PYEONGCHANG, South Korea (Reuters) - Athletes from the United States and Russia are traditionally fierce adversaries but American Chris Mazdzer, who won a surprise luge Olympic silver medal on Sunday, was blown away by a generous offer from a Russian rival.
“This goes against every Russian-USA stereotype ever but one of the Russian athletes actually wanted me to use his sled because he didn’t think he would come to the Olympics and he wanted to know what it could do,” Mazdzer told reporters on Monday.
“That friendship and trust was really moving.”
The 29-year-old did not reveal the name of the athlete in question but said the offer came only weeks ahead of the Pyeongchang Games.
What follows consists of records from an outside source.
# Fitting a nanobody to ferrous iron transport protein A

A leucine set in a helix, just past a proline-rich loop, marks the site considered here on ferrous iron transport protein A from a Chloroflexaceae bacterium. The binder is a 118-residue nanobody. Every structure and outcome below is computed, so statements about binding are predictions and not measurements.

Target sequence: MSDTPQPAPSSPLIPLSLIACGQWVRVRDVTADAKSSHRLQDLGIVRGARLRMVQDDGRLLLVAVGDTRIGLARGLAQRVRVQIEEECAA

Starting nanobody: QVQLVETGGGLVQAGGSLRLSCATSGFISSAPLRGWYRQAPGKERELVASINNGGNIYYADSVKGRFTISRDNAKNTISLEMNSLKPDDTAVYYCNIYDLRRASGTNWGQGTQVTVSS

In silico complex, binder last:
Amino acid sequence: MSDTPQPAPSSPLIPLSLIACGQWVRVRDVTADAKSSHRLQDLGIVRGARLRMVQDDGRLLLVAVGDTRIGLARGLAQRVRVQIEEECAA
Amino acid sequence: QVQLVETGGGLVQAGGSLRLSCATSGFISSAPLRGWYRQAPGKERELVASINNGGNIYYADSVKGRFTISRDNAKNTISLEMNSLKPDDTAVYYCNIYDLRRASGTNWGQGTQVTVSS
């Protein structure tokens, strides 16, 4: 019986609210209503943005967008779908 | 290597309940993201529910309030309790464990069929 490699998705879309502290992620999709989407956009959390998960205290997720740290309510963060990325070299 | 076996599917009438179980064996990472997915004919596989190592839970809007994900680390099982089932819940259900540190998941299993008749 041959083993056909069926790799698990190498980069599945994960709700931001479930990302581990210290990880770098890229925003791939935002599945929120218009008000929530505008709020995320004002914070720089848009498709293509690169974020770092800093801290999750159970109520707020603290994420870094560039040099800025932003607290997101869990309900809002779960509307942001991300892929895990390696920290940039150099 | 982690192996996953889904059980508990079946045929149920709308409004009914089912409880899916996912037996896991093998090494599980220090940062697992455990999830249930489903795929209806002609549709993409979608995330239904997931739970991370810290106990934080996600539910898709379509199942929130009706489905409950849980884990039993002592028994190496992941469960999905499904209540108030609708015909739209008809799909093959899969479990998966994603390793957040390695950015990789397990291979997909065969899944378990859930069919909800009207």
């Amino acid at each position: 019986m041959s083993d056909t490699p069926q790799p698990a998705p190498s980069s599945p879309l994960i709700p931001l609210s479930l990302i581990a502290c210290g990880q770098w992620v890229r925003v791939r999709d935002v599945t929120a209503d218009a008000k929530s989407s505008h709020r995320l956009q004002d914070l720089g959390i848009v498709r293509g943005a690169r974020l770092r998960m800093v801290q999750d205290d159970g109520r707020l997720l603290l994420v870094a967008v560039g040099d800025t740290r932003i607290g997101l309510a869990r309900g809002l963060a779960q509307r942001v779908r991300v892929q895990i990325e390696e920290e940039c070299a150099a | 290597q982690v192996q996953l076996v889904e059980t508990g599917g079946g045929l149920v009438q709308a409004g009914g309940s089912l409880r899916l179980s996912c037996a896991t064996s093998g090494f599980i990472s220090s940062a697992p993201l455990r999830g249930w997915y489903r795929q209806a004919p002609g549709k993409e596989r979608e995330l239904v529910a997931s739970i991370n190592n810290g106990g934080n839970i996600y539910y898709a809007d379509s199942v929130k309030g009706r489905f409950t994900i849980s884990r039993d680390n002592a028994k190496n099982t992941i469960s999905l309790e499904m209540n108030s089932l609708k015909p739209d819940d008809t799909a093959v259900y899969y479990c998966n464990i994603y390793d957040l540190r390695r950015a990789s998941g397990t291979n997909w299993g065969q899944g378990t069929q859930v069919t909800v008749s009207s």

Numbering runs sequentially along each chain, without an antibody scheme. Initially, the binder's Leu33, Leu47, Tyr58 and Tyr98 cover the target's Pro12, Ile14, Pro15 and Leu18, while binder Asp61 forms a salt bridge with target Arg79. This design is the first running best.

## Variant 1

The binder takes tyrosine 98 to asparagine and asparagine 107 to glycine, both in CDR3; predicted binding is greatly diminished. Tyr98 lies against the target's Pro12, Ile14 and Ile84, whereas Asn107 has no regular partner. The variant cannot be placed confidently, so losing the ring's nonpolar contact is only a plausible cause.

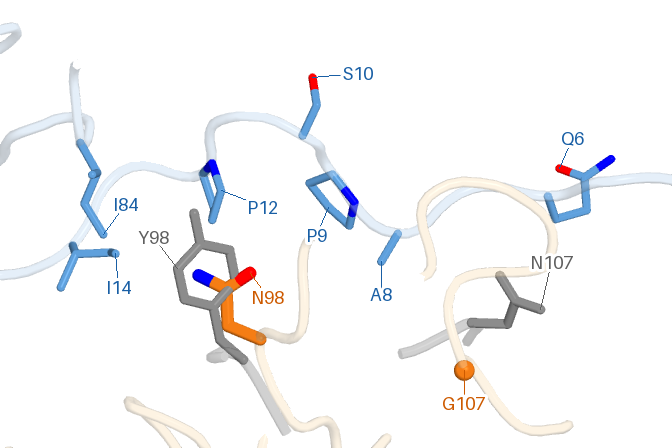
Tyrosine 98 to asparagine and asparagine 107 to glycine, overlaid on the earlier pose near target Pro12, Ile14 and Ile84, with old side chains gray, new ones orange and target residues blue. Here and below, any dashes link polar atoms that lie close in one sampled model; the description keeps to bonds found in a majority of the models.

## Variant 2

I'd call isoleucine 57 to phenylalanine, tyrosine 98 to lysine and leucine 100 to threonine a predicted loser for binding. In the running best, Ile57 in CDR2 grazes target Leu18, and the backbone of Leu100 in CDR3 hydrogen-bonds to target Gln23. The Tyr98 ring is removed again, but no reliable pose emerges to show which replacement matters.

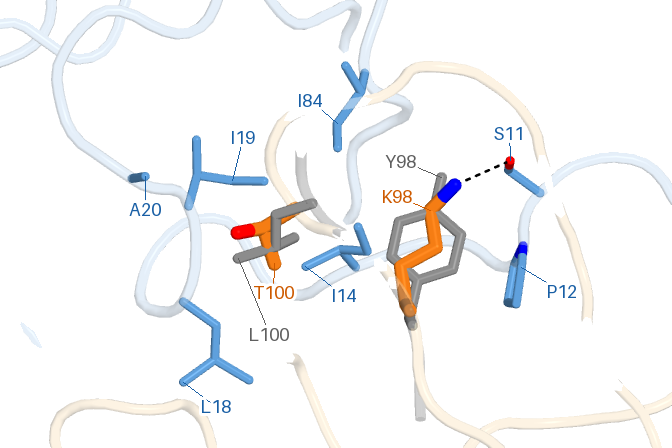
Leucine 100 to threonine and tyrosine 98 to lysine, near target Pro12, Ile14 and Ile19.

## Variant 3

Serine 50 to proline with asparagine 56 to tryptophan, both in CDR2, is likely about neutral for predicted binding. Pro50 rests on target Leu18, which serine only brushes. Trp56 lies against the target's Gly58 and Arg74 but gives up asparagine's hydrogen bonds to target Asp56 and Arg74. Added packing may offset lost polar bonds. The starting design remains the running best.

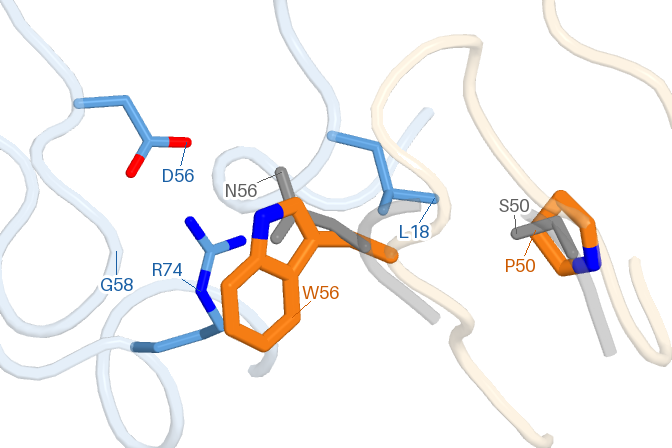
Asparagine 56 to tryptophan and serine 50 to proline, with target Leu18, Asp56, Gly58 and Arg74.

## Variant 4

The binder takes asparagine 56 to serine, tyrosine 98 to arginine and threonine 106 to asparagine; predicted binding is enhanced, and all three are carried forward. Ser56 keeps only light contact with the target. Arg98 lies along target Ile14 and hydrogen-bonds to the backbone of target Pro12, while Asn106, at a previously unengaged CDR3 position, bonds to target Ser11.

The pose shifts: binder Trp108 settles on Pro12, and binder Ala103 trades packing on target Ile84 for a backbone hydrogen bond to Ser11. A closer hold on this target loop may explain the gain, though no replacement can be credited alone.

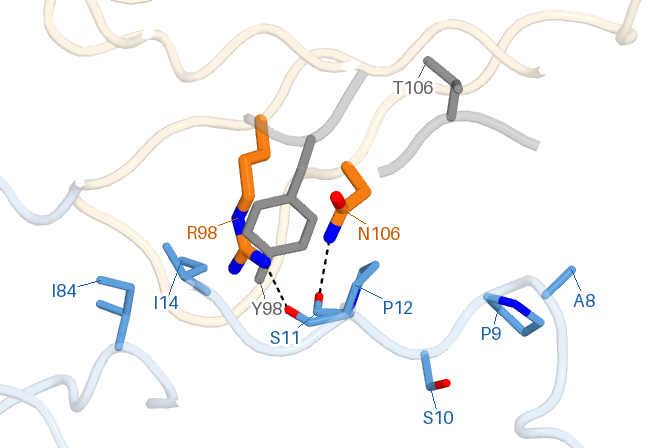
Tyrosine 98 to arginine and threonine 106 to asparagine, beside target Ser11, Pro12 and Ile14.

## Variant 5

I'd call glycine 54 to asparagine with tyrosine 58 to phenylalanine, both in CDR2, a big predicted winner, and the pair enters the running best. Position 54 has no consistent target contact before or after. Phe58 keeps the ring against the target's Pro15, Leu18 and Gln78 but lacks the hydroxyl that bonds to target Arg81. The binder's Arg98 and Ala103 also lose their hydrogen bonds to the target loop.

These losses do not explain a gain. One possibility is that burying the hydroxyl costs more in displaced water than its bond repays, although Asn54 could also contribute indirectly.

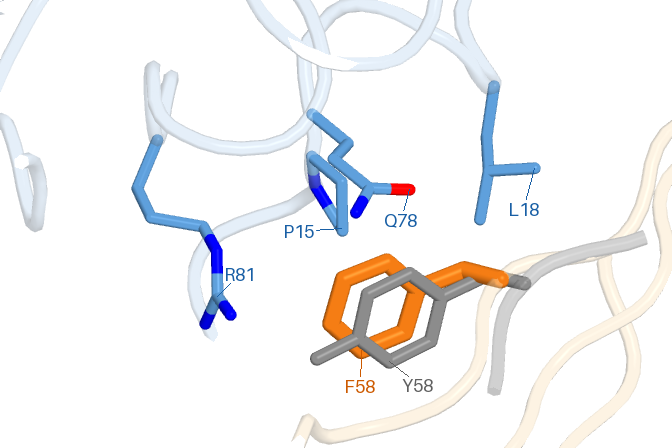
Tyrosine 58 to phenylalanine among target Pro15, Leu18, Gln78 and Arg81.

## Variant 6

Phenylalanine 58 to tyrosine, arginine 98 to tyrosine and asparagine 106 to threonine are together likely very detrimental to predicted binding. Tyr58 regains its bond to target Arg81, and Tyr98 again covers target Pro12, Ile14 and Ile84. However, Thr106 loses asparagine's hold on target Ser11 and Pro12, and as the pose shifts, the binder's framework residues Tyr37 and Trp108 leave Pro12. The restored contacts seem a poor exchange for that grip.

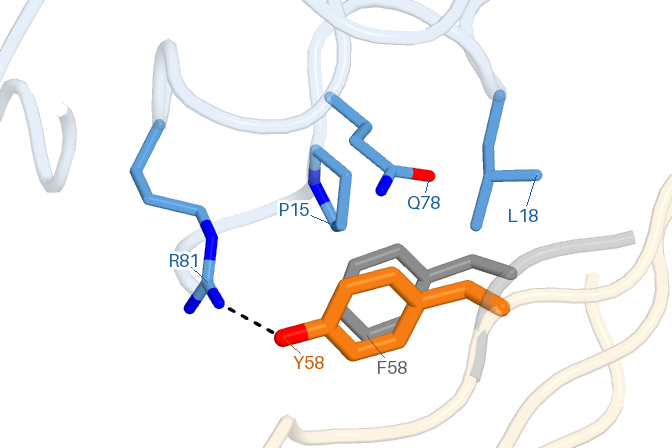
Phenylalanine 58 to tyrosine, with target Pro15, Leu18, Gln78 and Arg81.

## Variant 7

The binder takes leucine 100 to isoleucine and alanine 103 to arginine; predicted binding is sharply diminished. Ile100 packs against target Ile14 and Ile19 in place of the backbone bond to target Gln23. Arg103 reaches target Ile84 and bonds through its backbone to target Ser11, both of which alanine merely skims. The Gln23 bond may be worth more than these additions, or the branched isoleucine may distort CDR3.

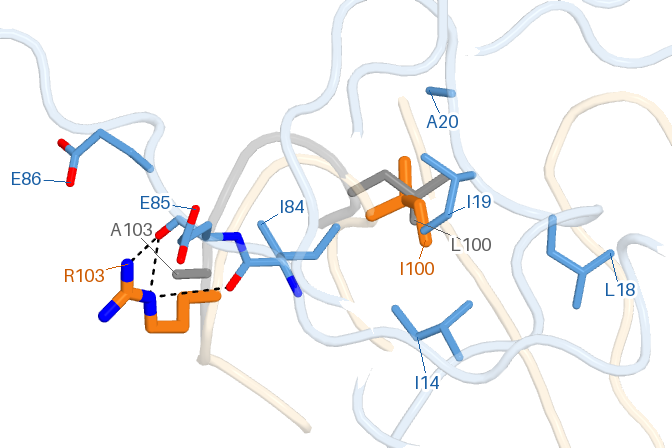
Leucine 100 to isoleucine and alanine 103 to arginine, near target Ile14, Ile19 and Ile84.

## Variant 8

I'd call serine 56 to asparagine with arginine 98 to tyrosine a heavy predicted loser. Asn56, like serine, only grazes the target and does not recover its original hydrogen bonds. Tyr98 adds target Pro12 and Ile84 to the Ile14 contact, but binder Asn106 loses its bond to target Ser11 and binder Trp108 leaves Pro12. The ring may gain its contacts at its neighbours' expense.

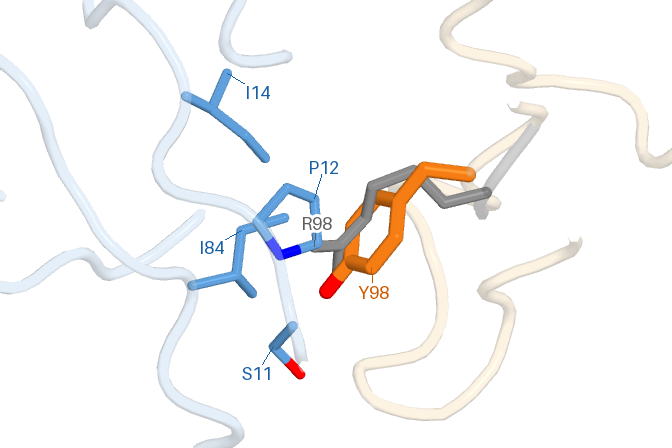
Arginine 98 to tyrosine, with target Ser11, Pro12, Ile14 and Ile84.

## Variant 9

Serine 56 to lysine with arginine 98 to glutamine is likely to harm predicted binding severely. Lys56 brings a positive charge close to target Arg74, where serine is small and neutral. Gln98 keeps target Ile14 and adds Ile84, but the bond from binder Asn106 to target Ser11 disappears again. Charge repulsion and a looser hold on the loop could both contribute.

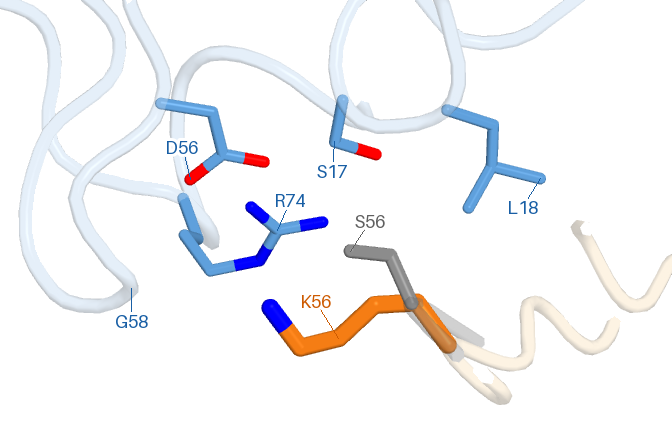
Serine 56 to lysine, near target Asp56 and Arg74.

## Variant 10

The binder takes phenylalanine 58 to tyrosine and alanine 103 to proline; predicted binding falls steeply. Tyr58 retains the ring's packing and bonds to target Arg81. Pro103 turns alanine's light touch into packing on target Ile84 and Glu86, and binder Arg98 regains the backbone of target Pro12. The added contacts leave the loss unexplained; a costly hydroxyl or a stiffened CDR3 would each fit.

“I’m going to keep the name down. It was crazy, happened one morning,” added Mazdzer. “It shows we care about each other and there is this human connection which crosses countries and cultures and sport is an amazing way to accomplish it.”
Mazdzer finished runner-up to Austrian David Gleirscher at the Olympic Sliding Centre on Sunday to become the first American man to claim a luge medal at the Winter Games.
The silver capped a terrific turnaround from two seasons of frustration, when all his hard work was being undone by a misbehaving sled. Close to despair, he borrowed sleds from other lugers in a bid to understand where he was going wrong.
That willingness to share expensive equipment was typical of the concern the luge community has for each other.
“If you have the fastest equipment, why would you give it to anyone else? Organisations spend millions of dollars in developing the most bad-ass sled fliers you can imagine,” he added.
“I developed such strong relationships with people, we travel together for months on end, known them since we were 13, so you build a strong relationship.”
And how did he fare with the Russian equipment?
“It didn’t work out, I’m too big for the sled,” he said. “I took it down and was out of control.”